## WORK INSTRUCTION
Take the records below and print them verbatim up to and including the line that carries "The target was a bacterial".

## Dataset excerpts
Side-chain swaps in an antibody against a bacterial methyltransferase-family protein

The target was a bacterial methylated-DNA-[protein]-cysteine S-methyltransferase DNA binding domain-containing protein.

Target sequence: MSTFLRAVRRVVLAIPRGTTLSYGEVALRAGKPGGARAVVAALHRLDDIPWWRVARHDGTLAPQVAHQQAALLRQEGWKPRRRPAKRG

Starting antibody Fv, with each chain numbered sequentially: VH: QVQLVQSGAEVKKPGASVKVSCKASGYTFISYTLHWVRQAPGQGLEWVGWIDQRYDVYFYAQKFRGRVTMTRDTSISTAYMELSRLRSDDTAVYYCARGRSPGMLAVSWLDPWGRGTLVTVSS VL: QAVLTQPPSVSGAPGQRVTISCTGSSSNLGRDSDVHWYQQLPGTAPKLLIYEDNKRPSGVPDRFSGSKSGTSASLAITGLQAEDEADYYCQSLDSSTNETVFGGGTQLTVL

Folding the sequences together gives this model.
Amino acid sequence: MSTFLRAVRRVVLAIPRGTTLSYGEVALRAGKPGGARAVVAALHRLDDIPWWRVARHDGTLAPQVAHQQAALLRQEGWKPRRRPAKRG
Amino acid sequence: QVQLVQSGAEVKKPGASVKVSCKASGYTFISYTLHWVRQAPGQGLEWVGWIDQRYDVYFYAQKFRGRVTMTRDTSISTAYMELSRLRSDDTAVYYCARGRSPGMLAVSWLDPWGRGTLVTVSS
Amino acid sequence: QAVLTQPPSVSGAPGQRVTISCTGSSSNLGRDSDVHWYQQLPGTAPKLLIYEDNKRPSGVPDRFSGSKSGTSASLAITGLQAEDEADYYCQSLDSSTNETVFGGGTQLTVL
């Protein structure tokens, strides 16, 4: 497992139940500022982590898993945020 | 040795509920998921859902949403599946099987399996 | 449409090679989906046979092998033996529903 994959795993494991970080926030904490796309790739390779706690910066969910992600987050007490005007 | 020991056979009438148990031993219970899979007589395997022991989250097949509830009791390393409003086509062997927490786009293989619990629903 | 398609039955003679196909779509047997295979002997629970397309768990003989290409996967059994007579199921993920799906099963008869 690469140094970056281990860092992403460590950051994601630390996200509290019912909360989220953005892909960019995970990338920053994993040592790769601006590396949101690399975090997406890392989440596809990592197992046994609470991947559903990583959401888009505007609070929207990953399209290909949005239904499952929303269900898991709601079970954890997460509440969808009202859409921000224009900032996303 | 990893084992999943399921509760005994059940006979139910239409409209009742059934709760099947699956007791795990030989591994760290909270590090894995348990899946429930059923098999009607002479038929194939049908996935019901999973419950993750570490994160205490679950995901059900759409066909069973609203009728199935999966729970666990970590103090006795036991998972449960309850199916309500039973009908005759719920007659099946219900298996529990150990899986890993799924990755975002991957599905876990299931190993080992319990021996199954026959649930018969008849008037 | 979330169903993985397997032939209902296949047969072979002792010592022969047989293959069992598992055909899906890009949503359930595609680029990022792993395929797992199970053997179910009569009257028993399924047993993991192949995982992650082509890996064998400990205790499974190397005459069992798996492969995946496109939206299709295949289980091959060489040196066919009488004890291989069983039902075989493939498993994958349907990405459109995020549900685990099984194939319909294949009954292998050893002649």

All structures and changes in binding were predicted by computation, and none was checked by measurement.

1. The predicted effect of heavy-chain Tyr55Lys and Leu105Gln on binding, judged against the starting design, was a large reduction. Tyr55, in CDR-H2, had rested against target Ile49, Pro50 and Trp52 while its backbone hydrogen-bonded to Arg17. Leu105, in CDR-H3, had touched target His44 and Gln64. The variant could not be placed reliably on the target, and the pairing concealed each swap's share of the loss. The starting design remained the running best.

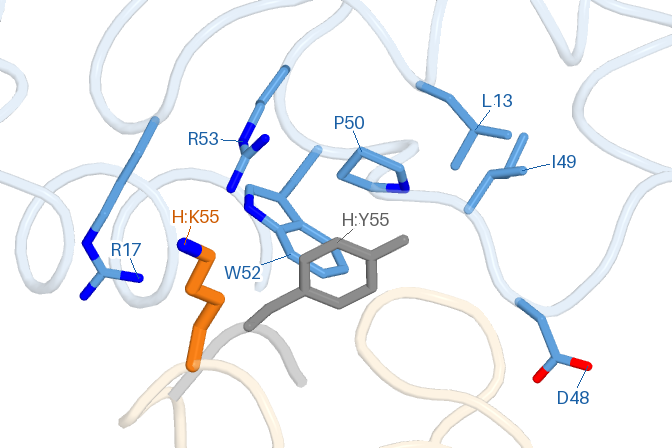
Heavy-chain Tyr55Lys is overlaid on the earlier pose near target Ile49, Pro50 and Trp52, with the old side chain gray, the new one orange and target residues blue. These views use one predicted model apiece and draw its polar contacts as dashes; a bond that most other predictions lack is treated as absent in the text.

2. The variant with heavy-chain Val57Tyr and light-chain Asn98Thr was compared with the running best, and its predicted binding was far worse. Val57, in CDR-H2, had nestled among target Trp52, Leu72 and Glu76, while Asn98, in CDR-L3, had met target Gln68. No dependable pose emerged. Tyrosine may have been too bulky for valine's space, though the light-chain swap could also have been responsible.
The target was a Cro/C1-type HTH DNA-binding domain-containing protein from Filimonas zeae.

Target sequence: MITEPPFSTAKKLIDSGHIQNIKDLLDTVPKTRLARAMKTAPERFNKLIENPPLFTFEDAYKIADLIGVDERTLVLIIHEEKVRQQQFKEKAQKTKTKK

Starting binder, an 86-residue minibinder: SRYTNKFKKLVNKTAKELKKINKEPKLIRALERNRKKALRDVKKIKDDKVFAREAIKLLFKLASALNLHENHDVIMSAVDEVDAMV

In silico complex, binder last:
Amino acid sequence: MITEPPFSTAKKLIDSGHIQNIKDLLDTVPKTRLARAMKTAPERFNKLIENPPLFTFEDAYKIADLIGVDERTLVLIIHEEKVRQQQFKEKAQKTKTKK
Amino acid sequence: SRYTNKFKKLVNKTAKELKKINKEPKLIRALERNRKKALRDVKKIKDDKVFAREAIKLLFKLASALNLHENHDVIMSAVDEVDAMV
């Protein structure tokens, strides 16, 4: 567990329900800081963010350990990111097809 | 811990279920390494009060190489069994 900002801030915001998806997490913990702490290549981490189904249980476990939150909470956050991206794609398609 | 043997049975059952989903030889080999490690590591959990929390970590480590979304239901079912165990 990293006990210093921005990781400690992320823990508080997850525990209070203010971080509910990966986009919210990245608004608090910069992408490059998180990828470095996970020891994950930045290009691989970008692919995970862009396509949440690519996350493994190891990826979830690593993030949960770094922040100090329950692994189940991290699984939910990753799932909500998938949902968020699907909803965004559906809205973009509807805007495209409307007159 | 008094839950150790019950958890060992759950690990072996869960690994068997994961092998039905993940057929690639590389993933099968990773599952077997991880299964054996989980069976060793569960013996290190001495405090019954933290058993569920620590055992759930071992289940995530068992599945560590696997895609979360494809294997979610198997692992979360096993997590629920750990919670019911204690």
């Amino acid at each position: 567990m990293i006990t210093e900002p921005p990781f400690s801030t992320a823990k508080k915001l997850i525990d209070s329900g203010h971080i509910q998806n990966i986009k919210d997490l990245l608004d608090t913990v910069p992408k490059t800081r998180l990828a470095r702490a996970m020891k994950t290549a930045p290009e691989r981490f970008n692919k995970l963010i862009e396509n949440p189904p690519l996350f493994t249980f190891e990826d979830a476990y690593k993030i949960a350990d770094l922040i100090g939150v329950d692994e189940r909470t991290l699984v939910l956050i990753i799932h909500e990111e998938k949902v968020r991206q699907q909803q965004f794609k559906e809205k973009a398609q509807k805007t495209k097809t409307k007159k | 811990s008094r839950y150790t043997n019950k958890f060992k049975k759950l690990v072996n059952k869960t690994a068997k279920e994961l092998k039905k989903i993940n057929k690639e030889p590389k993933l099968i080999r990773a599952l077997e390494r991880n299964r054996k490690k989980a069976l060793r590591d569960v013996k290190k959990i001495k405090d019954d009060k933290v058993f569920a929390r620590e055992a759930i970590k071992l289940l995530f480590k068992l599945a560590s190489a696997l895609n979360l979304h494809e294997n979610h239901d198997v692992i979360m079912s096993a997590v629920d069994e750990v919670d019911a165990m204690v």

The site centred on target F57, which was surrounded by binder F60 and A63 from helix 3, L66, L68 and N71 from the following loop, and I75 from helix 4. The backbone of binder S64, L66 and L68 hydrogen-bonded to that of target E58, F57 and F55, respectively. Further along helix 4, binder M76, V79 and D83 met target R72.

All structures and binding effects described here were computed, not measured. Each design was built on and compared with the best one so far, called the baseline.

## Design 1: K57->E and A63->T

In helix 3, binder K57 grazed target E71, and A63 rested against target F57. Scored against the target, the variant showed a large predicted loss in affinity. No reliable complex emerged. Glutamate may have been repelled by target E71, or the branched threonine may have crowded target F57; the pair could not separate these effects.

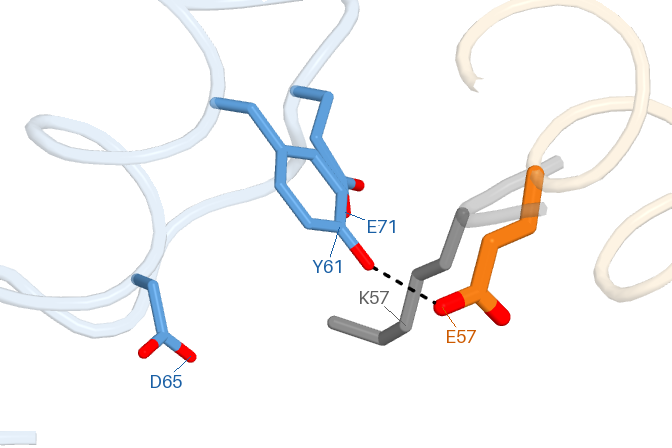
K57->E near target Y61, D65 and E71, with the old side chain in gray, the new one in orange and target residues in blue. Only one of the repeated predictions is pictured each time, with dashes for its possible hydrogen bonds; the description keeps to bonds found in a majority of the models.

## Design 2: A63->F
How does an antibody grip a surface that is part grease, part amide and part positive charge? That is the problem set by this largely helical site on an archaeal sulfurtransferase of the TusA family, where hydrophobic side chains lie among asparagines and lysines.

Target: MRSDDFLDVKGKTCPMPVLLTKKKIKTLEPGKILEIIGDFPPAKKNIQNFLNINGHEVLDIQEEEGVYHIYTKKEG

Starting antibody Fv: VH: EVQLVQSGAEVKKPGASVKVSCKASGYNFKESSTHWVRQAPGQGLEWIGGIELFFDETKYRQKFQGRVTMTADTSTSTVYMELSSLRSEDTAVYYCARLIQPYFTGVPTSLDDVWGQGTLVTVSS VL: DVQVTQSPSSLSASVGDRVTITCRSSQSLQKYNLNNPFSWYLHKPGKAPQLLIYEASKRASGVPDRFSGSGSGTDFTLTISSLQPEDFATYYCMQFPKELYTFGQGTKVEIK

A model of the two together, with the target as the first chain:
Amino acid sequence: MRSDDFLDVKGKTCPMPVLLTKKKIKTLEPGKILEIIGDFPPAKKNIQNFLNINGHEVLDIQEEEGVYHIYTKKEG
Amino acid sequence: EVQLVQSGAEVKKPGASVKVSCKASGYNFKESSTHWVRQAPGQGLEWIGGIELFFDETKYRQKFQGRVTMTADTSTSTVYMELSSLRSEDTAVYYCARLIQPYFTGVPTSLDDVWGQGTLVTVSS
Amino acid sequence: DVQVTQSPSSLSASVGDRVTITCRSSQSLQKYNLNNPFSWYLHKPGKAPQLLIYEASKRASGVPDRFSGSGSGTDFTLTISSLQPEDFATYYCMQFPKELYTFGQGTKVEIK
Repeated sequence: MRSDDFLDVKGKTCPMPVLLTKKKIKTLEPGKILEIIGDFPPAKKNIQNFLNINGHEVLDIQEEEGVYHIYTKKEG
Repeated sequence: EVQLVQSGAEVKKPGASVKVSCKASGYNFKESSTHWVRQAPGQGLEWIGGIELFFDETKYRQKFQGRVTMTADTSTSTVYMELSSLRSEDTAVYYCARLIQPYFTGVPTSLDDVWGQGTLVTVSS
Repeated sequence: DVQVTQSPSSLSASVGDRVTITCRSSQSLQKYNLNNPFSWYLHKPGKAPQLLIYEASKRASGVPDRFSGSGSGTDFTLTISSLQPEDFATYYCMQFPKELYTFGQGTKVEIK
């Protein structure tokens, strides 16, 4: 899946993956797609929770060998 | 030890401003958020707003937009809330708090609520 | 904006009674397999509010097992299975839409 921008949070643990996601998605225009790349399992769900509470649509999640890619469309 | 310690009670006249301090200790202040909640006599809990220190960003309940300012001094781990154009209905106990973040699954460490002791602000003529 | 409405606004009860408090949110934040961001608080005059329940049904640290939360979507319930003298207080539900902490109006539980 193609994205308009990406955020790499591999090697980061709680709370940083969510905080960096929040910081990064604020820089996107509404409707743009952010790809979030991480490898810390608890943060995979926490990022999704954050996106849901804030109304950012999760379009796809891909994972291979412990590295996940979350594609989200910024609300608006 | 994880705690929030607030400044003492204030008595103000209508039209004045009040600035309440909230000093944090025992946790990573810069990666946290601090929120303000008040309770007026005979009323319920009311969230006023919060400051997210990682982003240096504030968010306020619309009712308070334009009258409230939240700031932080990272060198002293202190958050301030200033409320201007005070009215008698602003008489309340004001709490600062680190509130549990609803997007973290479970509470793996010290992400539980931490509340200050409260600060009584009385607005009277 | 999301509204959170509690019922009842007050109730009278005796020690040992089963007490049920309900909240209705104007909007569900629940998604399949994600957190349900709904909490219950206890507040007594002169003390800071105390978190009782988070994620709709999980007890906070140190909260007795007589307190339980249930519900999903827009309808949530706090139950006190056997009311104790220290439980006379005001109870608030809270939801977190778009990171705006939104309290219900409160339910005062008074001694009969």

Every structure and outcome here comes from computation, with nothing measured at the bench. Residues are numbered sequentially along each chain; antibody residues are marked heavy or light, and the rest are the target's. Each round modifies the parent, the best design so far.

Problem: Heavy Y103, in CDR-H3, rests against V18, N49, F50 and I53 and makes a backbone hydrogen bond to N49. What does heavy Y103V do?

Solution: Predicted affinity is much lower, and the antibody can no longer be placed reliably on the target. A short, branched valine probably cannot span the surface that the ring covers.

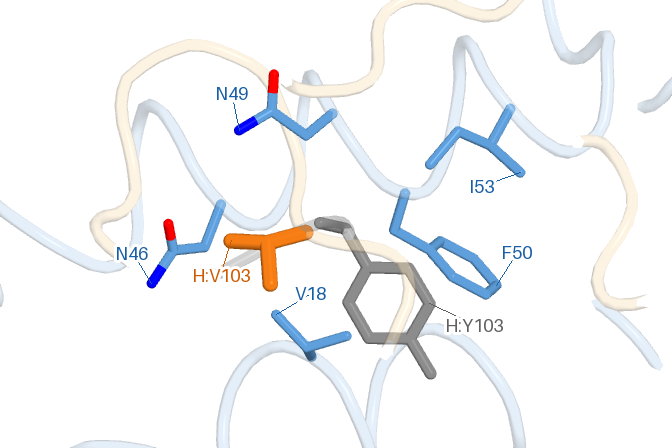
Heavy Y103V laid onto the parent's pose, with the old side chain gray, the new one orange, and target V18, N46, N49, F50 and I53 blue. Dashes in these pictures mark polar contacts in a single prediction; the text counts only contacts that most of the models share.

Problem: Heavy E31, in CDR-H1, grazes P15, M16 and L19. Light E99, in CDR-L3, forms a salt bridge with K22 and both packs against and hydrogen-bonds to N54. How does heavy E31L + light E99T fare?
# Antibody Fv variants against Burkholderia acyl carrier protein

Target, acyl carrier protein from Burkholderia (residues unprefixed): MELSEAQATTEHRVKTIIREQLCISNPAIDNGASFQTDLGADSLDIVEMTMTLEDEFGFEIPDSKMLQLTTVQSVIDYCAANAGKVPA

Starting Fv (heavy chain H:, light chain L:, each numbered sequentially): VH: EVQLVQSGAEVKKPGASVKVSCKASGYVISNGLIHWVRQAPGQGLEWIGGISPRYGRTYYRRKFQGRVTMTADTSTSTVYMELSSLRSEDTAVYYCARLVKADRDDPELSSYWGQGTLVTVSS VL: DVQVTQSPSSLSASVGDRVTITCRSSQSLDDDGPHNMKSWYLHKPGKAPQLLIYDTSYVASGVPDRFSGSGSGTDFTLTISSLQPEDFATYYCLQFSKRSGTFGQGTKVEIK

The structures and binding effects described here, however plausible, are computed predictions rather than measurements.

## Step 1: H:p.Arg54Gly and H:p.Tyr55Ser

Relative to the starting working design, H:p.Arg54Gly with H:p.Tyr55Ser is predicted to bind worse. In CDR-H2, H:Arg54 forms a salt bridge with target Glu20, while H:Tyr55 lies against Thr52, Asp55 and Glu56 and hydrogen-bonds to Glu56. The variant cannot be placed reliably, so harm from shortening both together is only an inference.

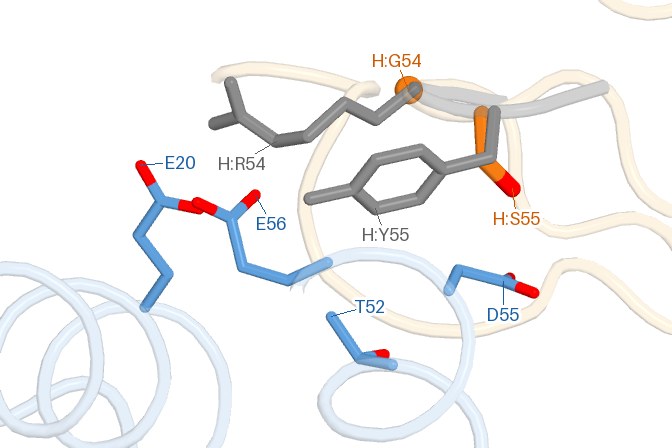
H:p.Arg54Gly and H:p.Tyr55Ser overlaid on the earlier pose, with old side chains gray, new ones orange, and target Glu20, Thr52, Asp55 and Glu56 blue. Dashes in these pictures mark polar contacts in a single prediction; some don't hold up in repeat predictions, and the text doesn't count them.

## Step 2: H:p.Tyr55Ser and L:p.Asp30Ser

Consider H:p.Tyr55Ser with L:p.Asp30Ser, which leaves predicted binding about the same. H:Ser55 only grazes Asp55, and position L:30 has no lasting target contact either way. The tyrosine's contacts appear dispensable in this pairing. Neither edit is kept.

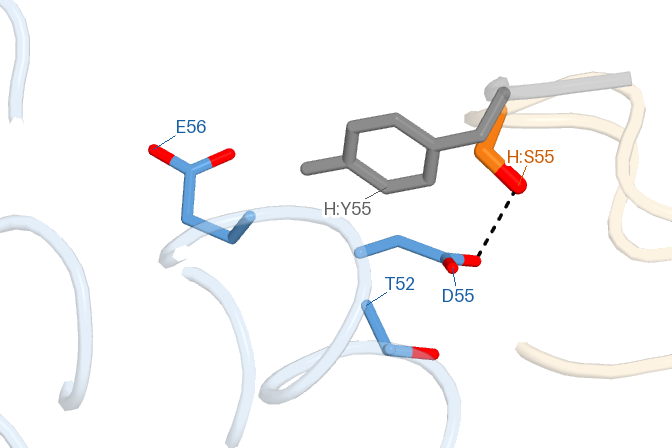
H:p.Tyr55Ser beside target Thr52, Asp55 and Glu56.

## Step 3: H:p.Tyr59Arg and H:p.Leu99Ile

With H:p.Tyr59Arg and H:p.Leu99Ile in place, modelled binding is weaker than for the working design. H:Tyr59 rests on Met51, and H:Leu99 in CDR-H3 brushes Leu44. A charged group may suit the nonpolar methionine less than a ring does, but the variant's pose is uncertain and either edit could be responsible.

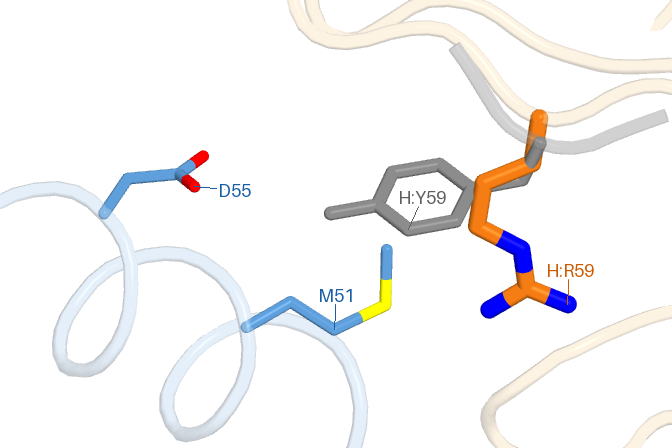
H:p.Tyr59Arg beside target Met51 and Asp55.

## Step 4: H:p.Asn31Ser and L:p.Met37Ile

## RESPONSE BELOW
Side-chain swaps in an antibody against a bacterial methyltransferase-family protein

The target was a bacterial methylated-DNA-[protein]-cysteine S-methyltransferase DNA binding domain-containing protein.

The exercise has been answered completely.